Source data Block Start

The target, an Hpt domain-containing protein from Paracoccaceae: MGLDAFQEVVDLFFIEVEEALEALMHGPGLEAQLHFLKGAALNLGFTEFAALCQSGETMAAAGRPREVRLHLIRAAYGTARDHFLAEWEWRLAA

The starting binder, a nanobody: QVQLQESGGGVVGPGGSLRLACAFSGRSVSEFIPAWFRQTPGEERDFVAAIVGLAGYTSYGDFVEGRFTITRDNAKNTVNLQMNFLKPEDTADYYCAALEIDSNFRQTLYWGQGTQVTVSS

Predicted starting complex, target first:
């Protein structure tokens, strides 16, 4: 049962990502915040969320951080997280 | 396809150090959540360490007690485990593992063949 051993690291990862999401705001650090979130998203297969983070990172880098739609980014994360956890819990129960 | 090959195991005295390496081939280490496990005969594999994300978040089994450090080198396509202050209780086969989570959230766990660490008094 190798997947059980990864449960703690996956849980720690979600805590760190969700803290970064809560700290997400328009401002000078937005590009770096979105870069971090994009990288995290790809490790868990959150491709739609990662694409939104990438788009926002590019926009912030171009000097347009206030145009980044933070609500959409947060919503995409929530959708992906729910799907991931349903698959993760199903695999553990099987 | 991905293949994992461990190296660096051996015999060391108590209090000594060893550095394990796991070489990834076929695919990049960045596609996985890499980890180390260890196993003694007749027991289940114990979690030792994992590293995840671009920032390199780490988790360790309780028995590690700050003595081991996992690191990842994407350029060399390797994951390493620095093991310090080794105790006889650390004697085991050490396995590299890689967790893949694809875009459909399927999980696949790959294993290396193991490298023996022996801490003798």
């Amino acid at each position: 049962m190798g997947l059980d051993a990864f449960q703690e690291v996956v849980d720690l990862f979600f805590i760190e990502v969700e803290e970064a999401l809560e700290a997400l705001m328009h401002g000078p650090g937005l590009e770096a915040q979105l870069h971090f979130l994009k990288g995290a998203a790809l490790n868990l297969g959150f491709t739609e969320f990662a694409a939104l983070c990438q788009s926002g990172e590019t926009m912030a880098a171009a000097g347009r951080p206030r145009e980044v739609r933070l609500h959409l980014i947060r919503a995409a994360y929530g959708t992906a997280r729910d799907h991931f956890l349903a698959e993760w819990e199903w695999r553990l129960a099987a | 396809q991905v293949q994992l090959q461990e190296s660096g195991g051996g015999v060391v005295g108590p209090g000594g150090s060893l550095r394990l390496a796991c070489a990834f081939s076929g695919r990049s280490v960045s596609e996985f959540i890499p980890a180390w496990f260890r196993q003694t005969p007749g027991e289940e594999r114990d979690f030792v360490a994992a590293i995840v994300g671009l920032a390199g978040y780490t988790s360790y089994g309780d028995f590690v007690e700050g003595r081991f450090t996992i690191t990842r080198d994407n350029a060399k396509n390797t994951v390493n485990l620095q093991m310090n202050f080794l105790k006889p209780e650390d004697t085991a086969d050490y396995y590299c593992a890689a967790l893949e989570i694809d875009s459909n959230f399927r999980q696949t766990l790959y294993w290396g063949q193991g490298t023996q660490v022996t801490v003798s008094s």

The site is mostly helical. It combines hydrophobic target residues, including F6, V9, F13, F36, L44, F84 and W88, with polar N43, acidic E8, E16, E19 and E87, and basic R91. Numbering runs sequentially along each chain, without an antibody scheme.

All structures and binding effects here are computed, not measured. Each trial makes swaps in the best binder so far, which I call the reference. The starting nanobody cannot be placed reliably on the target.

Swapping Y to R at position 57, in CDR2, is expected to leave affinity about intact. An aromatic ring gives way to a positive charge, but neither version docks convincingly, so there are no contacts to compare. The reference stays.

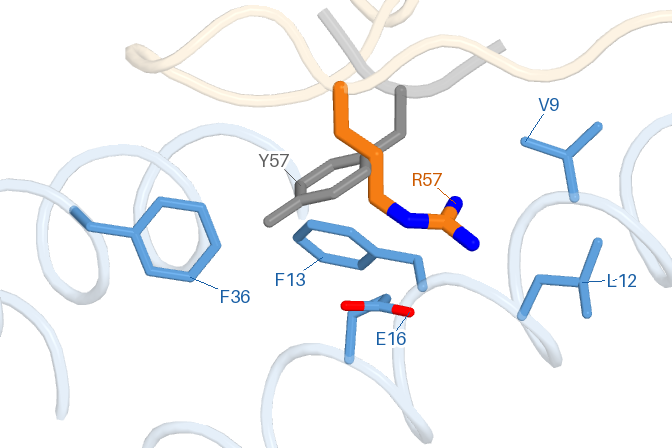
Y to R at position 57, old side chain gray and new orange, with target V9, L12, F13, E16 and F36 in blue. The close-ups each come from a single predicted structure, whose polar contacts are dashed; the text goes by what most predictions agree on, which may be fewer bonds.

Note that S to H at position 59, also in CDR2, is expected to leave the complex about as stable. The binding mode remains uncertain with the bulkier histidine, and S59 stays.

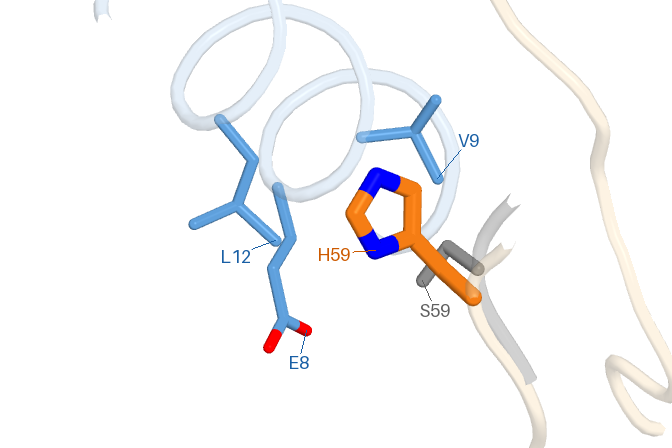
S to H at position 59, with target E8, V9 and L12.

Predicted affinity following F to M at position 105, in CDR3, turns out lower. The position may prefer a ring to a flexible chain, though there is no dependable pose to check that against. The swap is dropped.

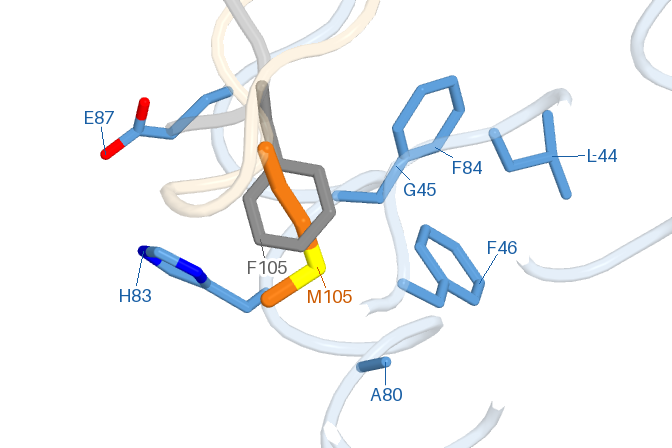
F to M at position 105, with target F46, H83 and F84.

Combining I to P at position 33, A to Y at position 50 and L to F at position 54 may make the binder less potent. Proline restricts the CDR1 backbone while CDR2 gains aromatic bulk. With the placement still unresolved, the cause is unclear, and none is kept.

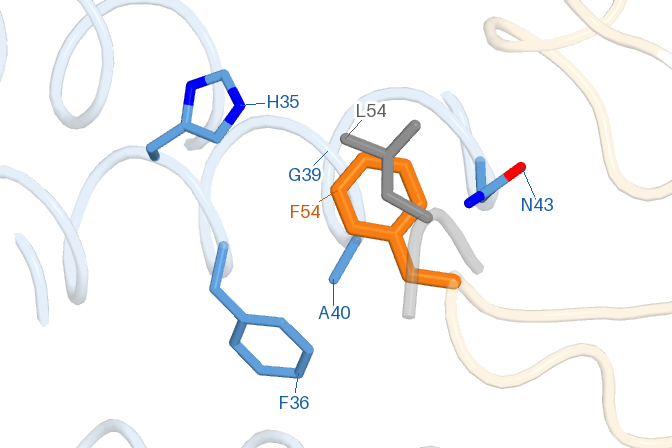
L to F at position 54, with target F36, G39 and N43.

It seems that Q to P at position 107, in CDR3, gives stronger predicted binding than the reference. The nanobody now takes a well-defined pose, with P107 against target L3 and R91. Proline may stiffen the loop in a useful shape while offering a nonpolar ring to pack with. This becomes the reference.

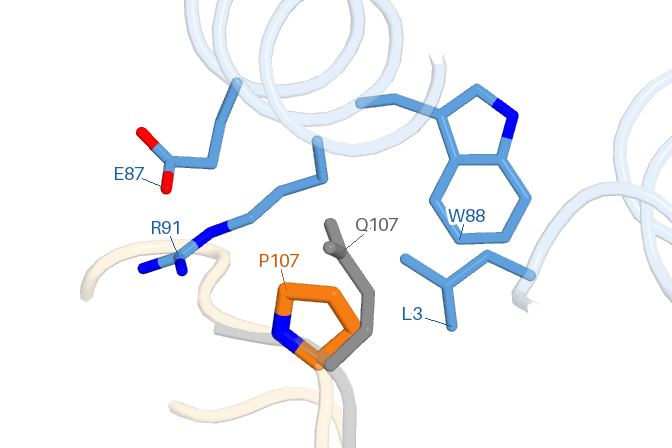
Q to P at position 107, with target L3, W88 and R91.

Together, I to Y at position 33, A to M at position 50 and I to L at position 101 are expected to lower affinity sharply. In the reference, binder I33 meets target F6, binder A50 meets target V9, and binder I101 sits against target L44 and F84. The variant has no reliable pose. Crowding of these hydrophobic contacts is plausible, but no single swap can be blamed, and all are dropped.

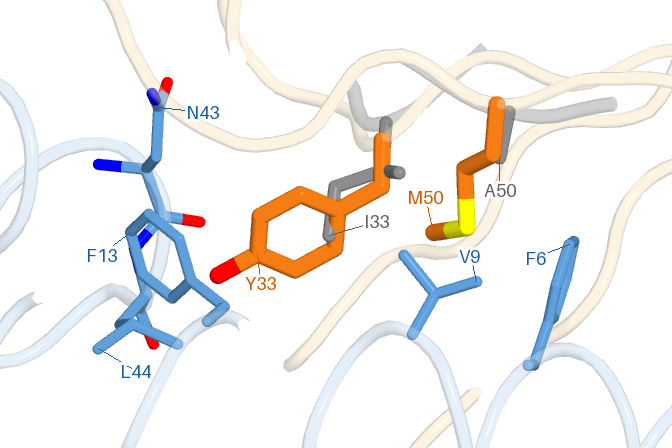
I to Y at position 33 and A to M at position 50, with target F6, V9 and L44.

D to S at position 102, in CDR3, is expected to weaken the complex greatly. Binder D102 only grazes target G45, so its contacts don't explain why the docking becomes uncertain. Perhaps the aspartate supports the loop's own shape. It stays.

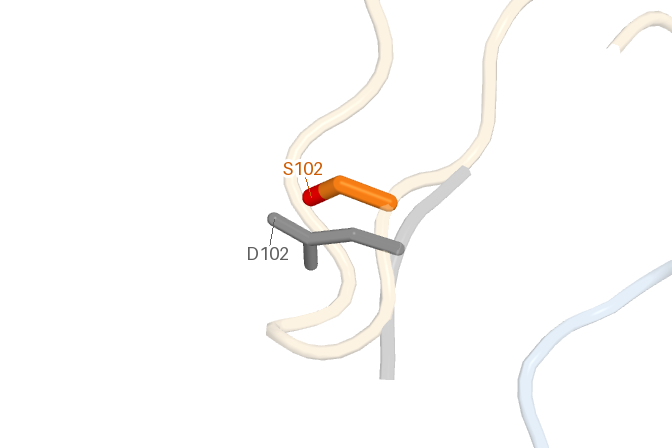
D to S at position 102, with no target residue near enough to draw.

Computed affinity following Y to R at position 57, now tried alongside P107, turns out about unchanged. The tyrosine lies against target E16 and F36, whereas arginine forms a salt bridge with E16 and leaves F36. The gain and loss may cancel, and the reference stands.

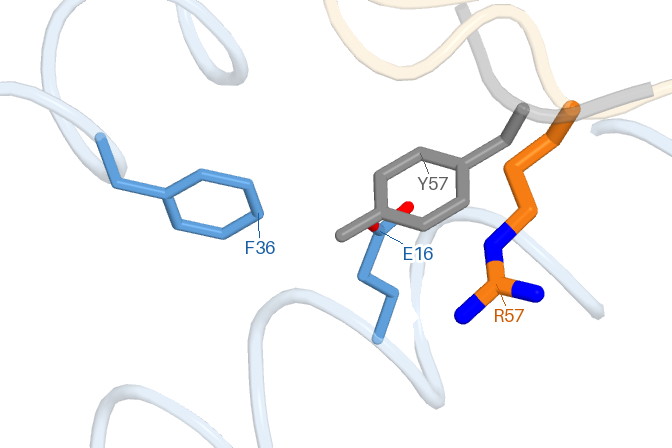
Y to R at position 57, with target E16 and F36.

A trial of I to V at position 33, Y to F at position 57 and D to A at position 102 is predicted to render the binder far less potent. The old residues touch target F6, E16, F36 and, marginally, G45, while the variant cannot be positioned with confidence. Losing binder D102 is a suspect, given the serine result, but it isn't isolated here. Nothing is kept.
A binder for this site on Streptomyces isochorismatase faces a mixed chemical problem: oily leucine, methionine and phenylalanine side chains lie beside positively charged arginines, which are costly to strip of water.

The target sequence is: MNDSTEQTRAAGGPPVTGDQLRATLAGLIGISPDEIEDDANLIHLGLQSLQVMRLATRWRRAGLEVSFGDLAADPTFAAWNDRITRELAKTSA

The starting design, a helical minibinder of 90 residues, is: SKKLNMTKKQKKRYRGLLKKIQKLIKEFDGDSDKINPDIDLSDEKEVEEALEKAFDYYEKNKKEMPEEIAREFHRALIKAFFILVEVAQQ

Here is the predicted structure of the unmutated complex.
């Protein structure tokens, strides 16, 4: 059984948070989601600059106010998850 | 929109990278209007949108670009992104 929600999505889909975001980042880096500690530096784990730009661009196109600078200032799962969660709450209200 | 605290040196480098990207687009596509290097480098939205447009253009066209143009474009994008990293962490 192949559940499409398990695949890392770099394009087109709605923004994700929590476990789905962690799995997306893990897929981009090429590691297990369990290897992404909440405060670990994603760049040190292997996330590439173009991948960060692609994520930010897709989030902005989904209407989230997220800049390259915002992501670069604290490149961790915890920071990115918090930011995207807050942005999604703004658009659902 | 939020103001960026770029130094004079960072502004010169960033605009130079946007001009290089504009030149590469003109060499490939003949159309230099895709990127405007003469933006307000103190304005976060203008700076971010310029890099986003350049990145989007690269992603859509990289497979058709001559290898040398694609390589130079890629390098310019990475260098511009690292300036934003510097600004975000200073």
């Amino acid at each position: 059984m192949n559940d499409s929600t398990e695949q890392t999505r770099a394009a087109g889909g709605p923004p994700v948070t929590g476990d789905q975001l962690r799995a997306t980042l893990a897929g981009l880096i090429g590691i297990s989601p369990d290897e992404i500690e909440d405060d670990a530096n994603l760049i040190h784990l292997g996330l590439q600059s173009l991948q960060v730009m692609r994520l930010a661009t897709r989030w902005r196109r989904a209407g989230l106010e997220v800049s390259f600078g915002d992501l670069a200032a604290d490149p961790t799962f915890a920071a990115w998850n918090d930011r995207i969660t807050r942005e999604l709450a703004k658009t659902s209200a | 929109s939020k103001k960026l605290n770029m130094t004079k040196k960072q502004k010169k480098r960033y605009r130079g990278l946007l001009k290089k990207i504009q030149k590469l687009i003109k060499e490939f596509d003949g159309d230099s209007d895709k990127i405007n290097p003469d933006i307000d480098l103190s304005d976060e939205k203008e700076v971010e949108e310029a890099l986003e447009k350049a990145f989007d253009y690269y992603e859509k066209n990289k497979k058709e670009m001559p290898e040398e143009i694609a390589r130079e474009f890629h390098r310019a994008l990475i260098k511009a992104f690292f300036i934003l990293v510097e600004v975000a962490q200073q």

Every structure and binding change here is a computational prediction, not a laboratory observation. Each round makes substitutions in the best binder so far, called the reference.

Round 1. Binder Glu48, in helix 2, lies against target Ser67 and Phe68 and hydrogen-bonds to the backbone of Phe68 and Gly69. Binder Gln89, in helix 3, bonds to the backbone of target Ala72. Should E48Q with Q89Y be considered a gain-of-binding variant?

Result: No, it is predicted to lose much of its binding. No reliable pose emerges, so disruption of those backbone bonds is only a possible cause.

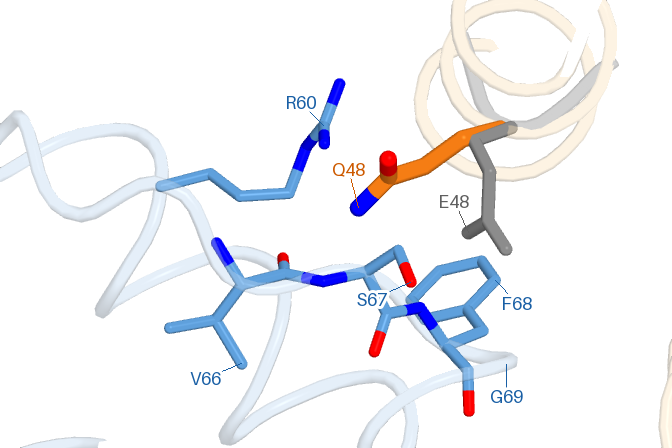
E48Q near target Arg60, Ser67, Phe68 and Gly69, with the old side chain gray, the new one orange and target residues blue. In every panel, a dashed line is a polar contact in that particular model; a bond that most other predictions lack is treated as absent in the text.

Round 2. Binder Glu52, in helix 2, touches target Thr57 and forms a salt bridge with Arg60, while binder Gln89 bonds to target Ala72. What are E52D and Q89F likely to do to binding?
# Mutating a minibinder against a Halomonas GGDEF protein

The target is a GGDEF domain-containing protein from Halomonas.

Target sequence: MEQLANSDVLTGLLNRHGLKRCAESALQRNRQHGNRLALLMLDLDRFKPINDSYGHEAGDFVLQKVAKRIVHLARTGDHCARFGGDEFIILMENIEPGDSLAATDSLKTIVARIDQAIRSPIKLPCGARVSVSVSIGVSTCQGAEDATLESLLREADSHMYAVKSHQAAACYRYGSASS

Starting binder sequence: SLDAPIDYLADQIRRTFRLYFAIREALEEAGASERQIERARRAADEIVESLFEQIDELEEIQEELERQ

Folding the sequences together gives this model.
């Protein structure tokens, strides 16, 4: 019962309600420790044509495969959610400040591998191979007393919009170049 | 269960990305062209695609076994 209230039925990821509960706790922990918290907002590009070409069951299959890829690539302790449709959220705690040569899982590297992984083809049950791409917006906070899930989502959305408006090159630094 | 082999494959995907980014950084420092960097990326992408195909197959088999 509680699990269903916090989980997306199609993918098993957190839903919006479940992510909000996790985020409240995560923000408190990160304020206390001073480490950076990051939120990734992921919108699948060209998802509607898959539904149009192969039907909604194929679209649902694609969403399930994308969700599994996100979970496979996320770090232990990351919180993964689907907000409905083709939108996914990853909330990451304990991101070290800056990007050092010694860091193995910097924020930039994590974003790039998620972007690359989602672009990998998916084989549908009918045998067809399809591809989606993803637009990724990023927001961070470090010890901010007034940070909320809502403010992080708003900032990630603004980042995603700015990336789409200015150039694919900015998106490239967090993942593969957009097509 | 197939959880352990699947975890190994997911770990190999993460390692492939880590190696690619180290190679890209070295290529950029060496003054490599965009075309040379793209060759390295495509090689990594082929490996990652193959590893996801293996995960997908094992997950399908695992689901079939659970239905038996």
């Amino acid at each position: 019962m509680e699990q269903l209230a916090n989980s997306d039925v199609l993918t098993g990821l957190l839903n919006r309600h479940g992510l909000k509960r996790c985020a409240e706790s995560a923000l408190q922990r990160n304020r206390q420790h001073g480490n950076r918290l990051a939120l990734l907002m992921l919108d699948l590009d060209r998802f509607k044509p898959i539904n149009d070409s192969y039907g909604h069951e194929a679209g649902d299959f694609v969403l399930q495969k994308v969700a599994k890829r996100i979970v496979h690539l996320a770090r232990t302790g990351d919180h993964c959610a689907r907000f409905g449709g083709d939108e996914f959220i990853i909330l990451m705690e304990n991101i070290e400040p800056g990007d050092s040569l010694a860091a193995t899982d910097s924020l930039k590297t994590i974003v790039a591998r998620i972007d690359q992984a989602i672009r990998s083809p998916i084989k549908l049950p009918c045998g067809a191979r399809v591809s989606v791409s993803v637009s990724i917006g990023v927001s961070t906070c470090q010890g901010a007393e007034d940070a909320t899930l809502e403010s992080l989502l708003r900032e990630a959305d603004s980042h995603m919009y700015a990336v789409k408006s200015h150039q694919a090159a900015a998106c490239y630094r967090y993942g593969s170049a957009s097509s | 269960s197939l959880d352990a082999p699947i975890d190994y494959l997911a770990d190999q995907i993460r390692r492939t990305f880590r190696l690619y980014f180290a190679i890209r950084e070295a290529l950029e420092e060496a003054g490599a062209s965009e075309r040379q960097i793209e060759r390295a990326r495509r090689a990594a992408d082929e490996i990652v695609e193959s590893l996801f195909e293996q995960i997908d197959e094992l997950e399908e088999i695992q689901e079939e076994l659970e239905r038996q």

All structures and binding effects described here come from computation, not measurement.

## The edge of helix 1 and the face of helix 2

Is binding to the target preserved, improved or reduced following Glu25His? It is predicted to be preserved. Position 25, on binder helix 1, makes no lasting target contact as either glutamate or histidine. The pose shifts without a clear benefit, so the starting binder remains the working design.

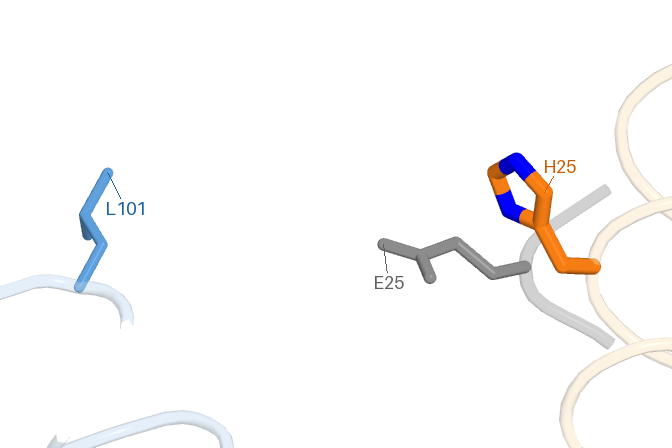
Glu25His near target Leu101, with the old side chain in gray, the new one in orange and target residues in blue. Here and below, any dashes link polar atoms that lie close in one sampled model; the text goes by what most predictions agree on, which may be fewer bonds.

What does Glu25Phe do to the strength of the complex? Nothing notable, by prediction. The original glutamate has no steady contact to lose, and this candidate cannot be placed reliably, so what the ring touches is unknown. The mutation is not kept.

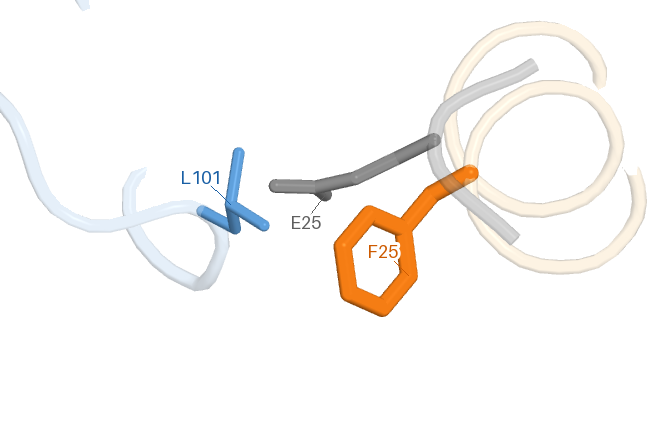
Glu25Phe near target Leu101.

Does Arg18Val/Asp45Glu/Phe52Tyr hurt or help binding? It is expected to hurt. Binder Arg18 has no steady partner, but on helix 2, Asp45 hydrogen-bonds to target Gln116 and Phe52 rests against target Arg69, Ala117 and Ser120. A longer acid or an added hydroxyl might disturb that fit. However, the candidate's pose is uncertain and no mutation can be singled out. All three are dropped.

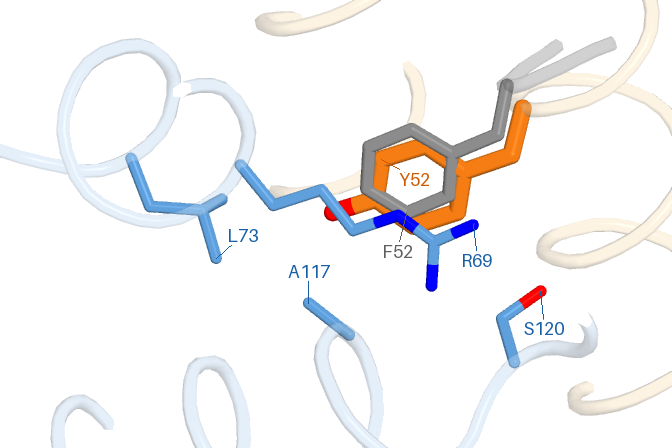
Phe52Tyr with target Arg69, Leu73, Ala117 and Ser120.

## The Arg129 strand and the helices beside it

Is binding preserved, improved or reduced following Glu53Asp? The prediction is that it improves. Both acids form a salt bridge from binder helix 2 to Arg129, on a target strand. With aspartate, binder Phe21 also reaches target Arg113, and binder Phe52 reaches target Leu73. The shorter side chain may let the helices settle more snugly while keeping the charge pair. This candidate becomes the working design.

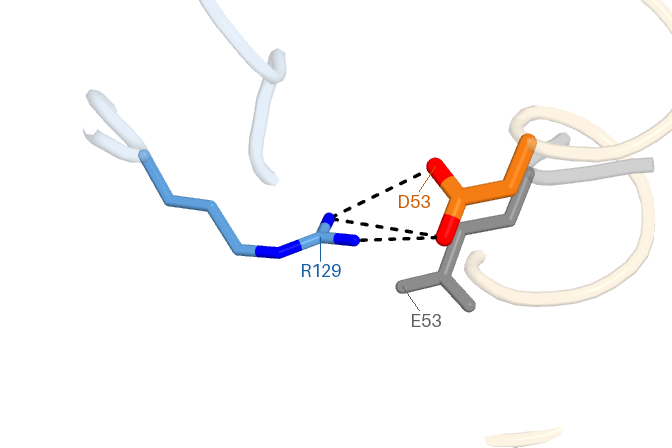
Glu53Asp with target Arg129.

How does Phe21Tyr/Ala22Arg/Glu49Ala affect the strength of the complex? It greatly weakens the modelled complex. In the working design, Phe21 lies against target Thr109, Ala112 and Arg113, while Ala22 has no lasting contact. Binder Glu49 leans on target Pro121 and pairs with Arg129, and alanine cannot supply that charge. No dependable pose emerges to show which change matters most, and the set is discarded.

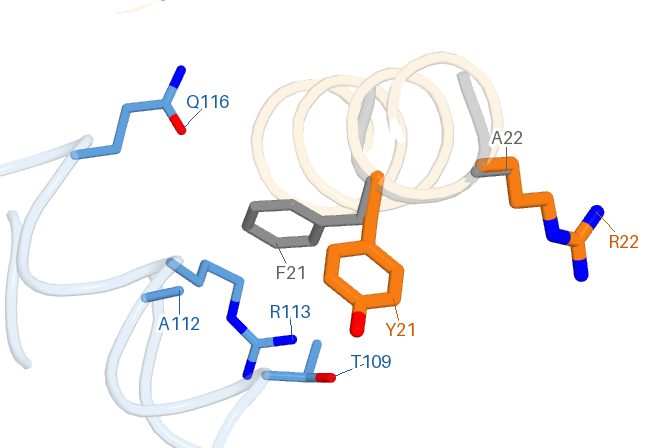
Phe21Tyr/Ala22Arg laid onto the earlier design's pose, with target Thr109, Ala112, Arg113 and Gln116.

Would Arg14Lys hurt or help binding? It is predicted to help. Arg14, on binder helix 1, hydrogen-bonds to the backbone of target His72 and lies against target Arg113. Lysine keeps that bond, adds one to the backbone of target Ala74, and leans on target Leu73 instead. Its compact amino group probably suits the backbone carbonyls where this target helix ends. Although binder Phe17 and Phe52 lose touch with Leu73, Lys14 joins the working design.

Source data Block End

• **Required action**: Copy out every line from the records that has the word "Halomonas".

• **Task answer**:
# Mutating a minibinder against a Halomonas GGDEF protein
The target is a GGDEF domain-containing protein from Halomonas.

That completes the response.